Requirement: Transcribe exactly the span of lines that begins the records and ends with the line holding "The target is", both boundary lines included.

####

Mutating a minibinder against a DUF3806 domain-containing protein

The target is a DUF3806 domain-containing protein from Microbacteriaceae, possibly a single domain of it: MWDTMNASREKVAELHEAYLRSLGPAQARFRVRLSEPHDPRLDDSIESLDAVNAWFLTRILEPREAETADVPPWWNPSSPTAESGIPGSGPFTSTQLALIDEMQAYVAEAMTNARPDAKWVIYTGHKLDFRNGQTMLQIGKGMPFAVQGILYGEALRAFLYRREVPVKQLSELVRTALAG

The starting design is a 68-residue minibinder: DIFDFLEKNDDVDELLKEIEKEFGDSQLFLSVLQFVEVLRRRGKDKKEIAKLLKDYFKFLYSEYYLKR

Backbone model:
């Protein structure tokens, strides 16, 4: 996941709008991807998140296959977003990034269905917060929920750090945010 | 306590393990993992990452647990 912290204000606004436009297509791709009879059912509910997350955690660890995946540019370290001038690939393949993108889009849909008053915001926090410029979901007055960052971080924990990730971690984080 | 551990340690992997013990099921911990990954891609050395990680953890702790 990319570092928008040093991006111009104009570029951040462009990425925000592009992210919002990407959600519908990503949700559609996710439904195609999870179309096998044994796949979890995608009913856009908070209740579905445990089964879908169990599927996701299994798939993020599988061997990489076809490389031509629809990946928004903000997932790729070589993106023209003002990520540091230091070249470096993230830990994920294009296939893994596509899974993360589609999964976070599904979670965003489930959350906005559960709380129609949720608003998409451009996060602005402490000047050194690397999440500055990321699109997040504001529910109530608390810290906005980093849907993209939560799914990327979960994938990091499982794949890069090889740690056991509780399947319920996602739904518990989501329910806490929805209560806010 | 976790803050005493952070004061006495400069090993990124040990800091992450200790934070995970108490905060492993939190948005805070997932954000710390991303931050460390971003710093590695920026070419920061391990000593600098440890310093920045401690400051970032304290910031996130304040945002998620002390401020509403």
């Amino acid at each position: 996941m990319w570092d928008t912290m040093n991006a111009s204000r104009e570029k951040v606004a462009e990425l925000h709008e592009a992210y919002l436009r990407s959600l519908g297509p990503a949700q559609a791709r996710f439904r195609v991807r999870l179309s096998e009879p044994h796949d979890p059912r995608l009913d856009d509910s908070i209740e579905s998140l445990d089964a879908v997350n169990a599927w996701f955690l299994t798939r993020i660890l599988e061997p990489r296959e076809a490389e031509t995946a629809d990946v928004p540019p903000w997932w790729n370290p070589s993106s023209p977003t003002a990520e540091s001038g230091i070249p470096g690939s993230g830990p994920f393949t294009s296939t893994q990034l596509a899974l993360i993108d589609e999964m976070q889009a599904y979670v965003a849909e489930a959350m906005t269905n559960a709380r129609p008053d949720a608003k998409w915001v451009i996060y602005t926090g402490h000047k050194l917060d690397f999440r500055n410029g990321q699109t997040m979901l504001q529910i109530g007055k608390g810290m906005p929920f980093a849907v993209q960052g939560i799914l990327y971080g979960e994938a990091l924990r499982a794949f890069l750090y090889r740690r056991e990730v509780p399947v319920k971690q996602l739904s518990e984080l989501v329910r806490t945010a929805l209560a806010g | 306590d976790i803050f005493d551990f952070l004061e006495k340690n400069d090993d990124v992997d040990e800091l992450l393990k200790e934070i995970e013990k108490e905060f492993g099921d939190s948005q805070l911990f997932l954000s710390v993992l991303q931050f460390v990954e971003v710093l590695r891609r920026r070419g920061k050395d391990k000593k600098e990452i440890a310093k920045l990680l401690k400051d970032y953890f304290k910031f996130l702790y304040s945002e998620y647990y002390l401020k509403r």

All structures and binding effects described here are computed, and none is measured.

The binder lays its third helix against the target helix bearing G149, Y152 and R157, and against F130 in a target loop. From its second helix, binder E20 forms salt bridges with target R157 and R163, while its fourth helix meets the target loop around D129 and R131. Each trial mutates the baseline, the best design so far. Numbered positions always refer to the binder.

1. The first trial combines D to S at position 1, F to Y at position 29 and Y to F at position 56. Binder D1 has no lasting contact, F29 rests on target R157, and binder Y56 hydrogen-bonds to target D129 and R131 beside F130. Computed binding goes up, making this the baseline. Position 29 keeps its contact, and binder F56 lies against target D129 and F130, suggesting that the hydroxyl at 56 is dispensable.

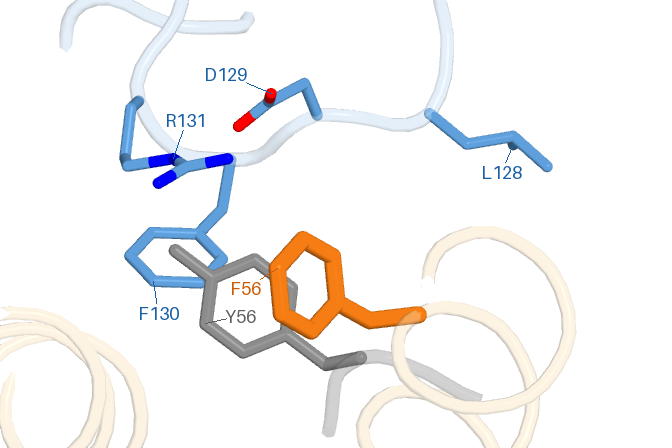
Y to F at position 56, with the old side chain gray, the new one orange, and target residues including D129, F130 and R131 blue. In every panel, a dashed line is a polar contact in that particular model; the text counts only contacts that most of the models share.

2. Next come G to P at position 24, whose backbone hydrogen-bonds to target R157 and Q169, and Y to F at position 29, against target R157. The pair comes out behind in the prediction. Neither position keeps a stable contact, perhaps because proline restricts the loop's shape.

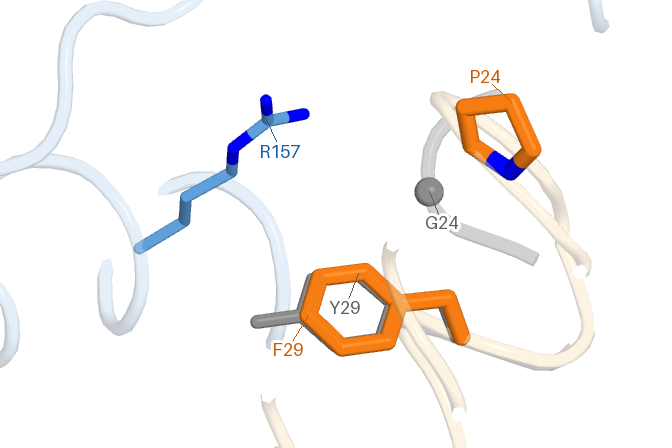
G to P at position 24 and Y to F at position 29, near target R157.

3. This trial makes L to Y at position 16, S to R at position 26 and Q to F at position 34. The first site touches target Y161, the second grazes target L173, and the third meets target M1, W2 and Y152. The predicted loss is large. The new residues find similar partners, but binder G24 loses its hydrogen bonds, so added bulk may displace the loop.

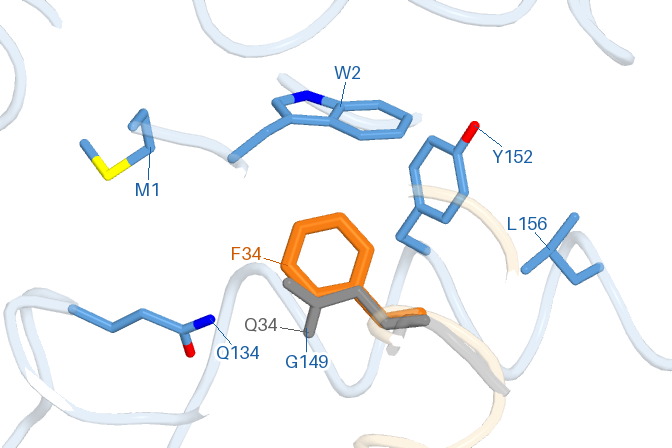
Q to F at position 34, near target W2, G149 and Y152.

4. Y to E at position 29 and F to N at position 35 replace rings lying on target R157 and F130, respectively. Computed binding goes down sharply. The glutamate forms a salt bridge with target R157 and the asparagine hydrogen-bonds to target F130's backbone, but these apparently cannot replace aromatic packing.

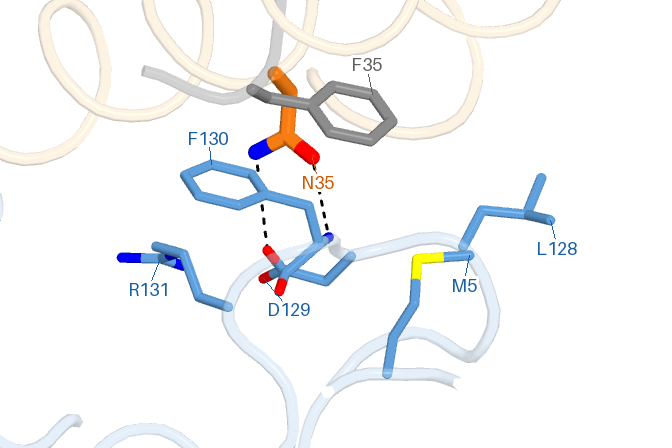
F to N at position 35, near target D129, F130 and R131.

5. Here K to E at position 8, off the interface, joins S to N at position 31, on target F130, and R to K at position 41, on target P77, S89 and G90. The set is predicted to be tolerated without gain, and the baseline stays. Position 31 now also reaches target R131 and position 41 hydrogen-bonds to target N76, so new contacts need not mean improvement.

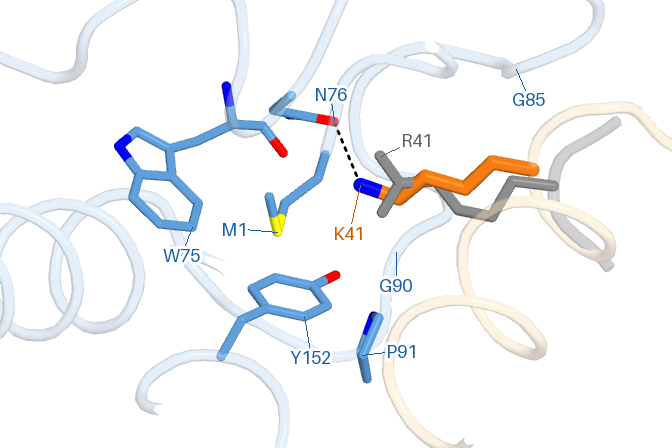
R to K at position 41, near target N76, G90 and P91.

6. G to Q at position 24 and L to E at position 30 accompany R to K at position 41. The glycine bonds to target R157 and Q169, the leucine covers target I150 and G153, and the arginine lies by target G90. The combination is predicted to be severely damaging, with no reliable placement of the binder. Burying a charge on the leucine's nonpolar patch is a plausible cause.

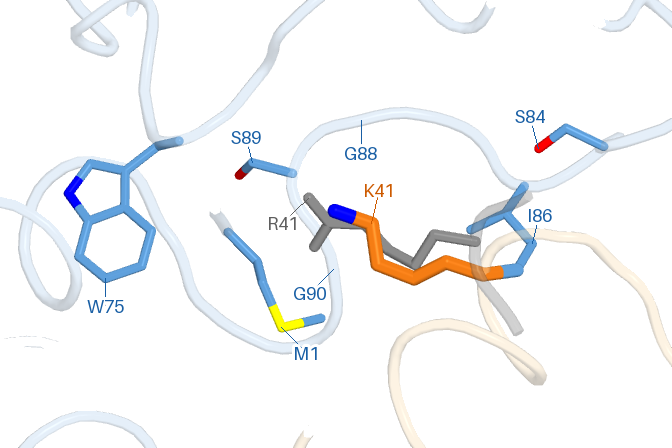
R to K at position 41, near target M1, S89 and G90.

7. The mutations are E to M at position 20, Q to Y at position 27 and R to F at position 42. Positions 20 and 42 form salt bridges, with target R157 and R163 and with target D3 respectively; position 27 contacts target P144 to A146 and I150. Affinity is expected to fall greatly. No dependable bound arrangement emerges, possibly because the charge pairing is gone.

####

The completed task:
Mutating a minibinder against a DUF3806 domain-containing protein

The target is a DUF3806 domain-containing protein from Microbacteriaceae, possibly a single domain of it: MWDTMNASREKVAELHEAYLRSLGPAQARFRVRLSEPHDPRLDDSIESLDAVNAWFLTRILEPREAETADVPPWWNPSSPTAESGIPGSGPFTSTQLALIDEMQAYVAEAMTNARPDAKWVIYTGHKLDFRNGQTMLQIGKGMPFAVQGILYGEALRAFLYRREVPVKQLSELVRTALAG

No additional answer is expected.